------ The input ------

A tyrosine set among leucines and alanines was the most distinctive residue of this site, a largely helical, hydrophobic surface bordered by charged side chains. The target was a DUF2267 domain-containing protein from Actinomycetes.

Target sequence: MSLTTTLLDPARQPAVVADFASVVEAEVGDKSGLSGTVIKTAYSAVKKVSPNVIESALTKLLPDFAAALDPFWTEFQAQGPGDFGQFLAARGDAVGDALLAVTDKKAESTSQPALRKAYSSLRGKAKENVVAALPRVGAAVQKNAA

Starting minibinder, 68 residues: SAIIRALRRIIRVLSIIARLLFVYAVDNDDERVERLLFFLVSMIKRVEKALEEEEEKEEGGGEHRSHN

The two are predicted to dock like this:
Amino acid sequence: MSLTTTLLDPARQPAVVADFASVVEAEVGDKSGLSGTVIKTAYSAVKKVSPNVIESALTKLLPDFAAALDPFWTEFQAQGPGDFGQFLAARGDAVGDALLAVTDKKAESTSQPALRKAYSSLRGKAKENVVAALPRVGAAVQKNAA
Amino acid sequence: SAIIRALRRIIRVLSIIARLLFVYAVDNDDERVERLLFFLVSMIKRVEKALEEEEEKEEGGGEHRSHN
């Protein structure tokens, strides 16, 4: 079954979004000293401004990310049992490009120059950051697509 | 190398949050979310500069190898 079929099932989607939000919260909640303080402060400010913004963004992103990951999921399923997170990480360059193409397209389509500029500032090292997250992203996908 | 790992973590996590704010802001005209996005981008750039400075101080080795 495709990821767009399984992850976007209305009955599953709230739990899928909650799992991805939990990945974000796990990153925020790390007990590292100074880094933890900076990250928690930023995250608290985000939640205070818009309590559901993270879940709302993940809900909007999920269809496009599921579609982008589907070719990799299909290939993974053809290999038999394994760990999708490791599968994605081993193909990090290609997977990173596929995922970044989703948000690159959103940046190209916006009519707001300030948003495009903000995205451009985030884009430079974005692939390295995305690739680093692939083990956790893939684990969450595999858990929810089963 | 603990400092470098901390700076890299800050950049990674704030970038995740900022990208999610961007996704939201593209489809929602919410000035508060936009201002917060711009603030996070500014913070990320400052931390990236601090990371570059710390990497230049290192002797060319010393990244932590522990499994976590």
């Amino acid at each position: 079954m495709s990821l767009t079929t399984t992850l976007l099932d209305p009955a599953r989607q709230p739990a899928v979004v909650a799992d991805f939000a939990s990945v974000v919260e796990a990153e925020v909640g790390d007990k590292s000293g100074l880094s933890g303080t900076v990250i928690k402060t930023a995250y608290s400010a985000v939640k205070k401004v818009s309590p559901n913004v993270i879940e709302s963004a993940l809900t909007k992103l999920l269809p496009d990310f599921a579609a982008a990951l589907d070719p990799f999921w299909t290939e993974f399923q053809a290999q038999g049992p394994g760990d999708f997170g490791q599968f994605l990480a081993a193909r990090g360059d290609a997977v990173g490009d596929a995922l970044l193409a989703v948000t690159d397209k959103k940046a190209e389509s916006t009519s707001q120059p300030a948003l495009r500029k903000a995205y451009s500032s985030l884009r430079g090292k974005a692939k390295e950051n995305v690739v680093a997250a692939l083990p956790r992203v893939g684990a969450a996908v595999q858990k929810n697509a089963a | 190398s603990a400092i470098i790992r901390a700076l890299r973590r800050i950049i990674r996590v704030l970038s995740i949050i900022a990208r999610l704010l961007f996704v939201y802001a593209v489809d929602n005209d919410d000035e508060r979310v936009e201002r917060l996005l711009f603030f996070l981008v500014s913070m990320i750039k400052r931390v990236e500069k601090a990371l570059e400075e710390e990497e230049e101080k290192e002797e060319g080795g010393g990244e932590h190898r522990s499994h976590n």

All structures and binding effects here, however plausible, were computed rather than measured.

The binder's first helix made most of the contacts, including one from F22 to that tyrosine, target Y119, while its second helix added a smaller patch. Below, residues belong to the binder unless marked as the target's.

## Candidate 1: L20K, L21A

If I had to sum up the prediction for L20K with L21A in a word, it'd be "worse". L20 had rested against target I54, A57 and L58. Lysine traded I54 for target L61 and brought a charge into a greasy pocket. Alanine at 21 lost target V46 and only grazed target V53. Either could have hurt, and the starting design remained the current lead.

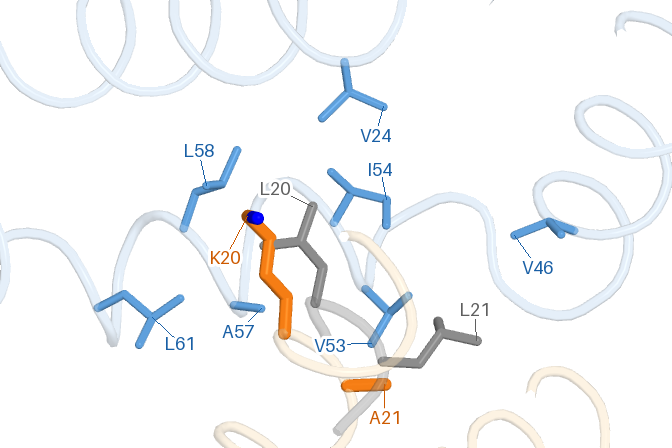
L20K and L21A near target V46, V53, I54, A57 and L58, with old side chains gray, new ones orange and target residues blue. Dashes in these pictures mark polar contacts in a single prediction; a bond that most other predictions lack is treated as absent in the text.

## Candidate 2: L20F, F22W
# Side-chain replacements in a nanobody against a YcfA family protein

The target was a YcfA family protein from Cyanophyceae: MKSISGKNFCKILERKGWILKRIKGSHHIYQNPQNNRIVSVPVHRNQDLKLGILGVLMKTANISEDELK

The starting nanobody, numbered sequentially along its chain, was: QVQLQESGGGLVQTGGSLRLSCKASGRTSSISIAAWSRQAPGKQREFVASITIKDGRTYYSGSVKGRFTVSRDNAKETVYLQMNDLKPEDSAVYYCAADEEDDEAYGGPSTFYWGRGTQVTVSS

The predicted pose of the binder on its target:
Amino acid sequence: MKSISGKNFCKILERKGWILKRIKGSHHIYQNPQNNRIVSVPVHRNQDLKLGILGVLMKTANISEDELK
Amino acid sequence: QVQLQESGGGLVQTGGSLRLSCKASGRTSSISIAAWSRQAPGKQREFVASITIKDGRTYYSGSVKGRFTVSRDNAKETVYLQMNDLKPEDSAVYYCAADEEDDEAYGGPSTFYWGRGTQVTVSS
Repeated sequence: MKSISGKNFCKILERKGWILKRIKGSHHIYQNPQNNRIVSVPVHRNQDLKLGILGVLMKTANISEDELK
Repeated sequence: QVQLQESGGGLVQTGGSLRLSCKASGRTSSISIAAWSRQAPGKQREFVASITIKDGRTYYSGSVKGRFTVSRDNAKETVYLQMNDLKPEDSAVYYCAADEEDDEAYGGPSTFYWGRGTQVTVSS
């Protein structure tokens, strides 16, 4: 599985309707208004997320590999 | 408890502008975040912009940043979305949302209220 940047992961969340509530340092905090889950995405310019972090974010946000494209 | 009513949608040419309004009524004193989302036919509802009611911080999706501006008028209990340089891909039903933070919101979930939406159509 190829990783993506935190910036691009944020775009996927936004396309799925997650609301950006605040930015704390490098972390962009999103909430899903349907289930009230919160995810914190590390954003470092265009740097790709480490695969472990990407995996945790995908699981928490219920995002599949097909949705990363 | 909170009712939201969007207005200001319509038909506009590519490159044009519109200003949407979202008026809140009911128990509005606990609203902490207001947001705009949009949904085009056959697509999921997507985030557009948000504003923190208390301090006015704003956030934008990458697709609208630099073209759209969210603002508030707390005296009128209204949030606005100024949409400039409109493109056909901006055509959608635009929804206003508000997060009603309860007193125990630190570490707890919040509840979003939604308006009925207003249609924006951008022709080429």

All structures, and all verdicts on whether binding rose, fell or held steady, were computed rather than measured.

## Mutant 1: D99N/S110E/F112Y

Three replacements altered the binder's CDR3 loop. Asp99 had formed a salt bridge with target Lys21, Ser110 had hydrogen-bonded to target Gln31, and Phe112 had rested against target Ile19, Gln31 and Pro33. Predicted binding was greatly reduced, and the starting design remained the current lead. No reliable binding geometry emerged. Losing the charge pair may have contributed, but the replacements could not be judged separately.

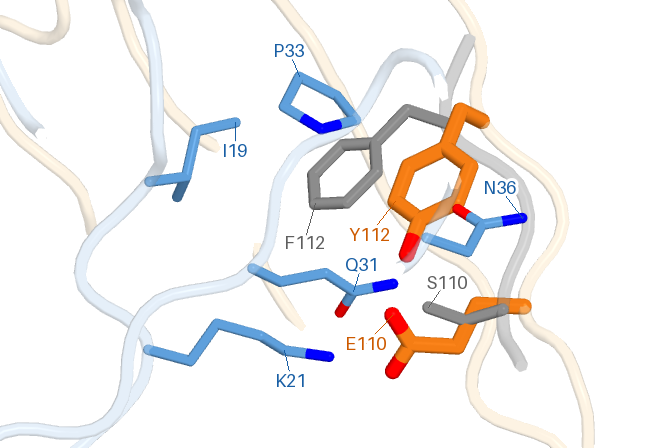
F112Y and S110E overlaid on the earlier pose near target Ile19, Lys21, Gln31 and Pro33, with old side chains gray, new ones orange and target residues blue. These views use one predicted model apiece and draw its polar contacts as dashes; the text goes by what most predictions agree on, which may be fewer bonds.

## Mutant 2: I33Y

------

All lines above containing the string "measured": copy each one.

#### [Answer to this task]
All structures and binding effects here, however plausible, were computed rather than measured.
All structures, and all verdicts on whether binding rose, fell or held steady, were computed rather than measured.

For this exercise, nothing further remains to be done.